Des célébrités décédées sont ressuscitées numériquement – ​​et l’éthique est trouble


C’est un phénomène moderne de plus en plus courant avec une technologie innovante et un attrait marketing : la pratique de ressusciter numériquement des célébrités décédées en utilisant leur image et des œuvres inédites pour de nouveaux projets.

Michael Jackson a fait un moonwalk aux Billboard Music Awards 2014 des années après sa mort; le rappeur Tupac Shakur s’est produit au festival de musique de Coachella en 2012, bien qu’il soit décédé en 1996; et la succession de la défunte chanteuse Aaliyah s’est exprimée récemment après que sa maison de disques a annoncé que certains de ses albums seraient publiés sur des services de streaming.

Une série de controverses récentes ont renouvelé des questions compliquées quant à savoir si les projets impliquant l’utilisation de la ressemblance d’une célébrité décédée ou de la production créative honorent l’héritage de l’artiste ou l’exploitent à des fins monétaires.

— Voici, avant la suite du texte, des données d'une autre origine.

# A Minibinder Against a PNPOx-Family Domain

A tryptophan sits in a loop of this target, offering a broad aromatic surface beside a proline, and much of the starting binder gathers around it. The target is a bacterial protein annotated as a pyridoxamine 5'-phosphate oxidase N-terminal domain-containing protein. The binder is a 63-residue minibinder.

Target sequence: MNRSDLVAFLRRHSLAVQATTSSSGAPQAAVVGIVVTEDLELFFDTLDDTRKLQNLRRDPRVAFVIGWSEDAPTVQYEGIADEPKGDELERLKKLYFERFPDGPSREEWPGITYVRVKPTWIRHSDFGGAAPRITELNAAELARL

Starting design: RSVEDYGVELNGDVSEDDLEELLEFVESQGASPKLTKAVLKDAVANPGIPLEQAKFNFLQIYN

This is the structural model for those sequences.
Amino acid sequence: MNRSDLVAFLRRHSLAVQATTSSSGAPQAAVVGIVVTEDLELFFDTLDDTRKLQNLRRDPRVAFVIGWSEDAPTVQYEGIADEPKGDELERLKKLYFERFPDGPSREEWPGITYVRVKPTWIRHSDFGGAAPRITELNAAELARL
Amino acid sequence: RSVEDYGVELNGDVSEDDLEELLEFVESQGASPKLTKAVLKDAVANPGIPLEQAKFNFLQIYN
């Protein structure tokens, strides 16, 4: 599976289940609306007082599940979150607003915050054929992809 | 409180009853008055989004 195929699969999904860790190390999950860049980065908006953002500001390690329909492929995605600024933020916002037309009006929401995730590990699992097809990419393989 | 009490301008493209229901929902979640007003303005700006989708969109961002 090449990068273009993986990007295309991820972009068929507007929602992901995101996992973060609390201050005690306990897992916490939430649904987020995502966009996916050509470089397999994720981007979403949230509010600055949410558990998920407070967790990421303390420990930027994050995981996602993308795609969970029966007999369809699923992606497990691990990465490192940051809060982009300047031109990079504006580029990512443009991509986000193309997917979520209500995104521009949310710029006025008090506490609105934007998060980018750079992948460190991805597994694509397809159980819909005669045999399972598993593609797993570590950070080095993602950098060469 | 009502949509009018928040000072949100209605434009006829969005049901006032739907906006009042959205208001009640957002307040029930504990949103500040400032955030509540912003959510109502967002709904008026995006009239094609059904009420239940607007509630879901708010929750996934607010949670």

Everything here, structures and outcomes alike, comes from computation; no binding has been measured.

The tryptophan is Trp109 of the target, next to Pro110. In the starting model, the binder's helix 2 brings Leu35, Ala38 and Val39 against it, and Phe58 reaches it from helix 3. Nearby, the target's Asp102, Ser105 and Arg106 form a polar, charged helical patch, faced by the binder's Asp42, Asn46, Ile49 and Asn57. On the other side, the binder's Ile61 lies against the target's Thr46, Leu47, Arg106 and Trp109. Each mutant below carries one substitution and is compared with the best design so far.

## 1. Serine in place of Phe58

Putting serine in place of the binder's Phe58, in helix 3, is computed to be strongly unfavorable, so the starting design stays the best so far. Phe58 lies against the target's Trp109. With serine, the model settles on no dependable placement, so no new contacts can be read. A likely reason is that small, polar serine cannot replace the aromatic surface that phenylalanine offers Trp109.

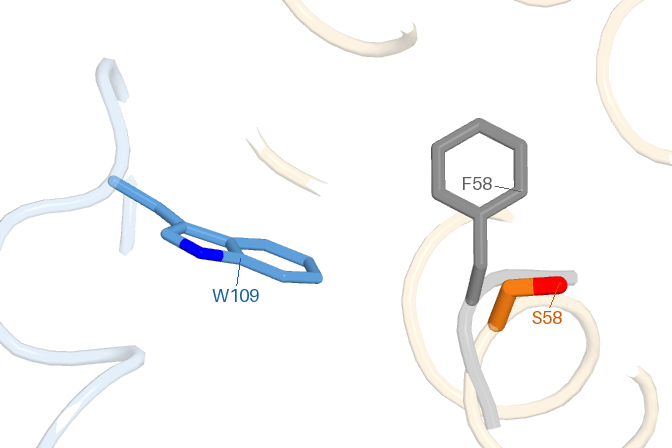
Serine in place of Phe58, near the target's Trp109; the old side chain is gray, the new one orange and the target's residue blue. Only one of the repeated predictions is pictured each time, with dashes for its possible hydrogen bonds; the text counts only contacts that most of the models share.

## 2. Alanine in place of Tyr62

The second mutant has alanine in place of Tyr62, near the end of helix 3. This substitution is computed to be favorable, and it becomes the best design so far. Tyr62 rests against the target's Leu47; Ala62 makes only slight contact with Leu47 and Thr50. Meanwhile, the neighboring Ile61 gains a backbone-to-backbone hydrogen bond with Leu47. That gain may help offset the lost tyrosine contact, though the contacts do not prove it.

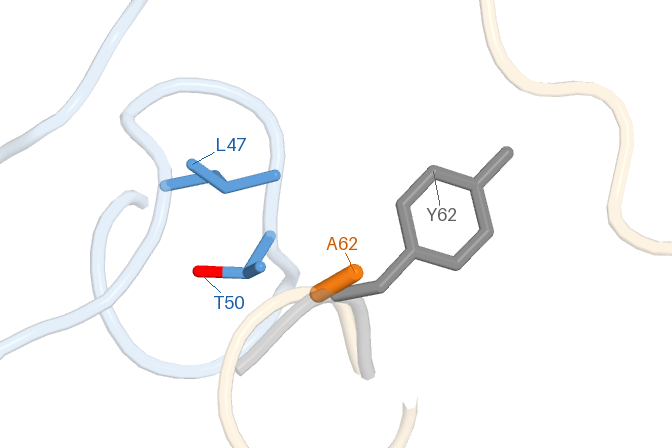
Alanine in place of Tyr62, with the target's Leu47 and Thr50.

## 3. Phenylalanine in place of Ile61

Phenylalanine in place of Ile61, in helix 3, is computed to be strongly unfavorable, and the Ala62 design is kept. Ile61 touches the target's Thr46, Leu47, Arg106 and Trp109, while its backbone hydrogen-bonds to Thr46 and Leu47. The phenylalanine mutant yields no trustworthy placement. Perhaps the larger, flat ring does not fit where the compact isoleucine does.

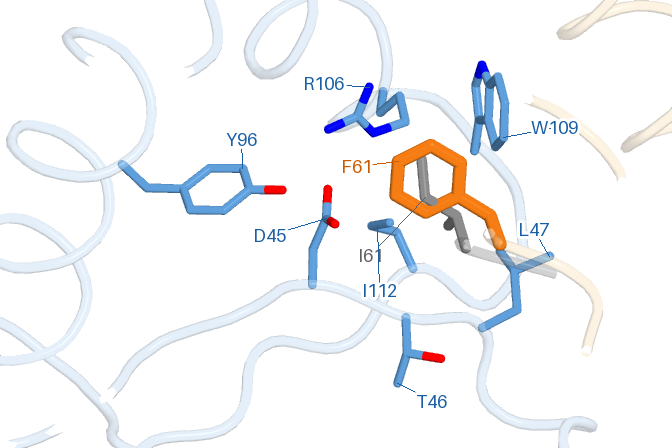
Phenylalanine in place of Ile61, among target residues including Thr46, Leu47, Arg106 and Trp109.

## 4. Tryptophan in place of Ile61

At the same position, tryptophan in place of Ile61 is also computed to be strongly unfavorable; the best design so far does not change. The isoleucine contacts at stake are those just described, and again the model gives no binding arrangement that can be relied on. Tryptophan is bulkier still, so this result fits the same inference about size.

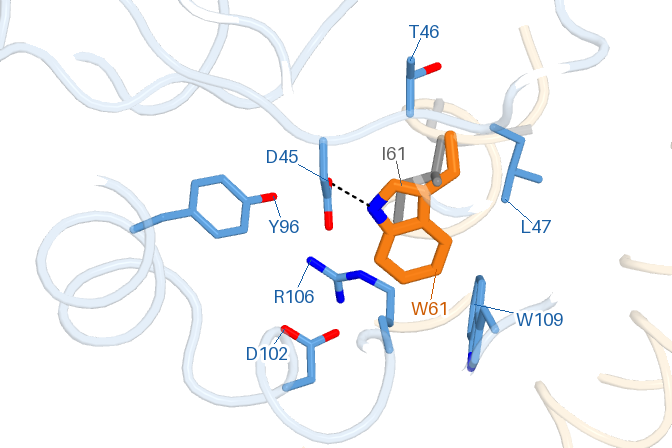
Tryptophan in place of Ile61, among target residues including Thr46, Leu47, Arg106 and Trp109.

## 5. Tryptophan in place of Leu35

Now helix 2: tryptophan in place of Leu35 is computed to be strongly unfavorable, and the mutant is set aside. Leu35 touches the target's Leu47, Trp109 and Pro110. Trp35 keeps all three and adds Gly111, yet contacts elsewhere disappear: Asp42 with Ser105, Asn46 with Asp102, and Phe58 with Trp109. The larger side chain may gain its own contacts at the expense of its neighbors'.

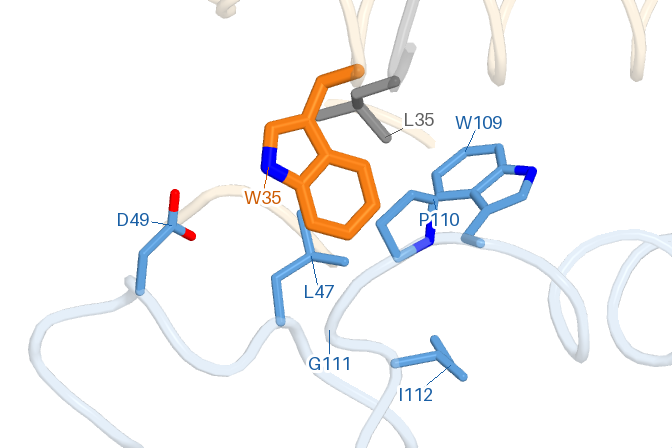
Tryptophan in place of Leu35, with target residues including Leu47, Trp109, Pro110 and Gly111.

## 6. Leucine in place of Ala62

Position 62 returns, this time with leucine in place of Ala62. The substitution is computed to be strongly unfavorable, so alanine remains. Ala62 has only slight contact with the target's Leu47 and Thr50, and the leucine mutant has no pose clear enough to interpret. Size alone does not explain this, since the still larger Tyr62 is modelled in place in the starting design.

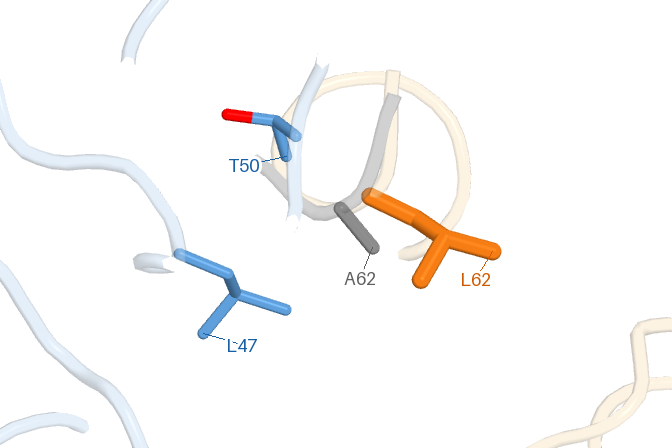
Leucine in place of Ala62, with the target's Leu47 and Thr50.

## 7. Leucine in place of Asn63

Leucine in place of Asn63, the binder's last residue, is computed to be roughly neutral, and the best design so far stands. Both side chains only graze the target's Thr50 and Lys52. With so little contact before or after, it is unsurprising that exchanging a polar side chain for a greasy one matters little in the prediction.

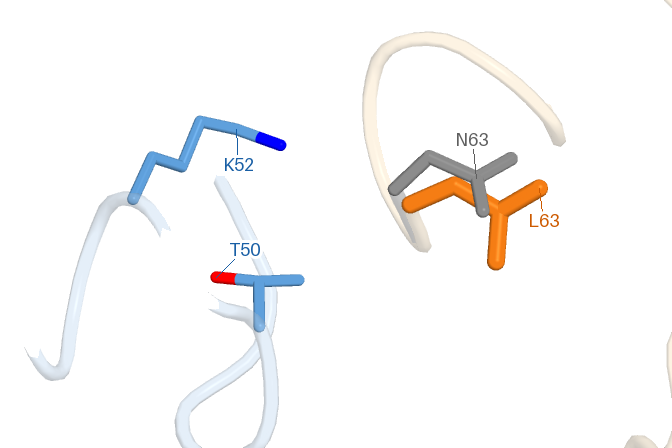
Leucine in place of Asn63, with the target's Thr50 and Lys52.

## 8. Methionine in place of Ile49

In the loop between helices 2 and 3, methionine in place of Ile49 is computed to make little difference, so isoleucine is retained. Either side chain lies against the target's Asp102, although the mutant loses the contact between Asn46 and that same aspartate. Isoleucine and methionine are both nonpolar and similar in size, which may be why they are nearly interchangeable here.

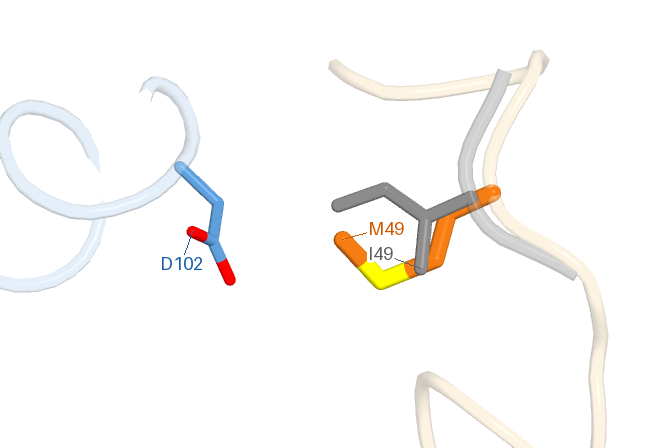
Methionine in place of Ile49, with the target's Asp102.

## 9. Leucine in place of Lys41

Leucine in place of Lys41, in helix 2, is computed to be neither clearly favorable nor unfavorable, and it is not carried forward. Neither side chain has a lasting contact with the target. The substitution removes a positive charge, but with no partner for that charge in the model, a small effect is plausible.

L’ancien collègue de Prince a sorti un album posthume composé de chansons que l’artiste a enregistrées en 2010 puis abandonnées; un modèle artificiel de la voix d’Anthony Bourdain a été utilisé dans un nouveau documentaire sur la vie du chef et de l’auteur ; et un hologramme de Whitney Houston effectuera une résidence de six mois à Las Vegas à partir d’octobre 2021.

Ramifications éthiques et juridiques

C’est une question à la fois d’éthique et de droit, mais les préoccupations éthiques sont sans doute plus importantes, selon Iain MacKinnon, un avocat spécialisé dans les médias basé à Toronto.

« C’est difficile, car si l’artiste n’a jamais abordé le problème de son vivant, quiconque accorde ces droits – qui est généralement un exécuteur testamentaire – est en train de deviner ce que l’artiste aurait voulu », a déclaré MacKinnon. .

« Cela m’a toujours semblé un peu comme une ponction d’argent pour les successions et les exécuteurs testamentaires d’essayer de traire … la célébrité et les droits d’un chanteur, je suppose, plus longtemps après leur mort. »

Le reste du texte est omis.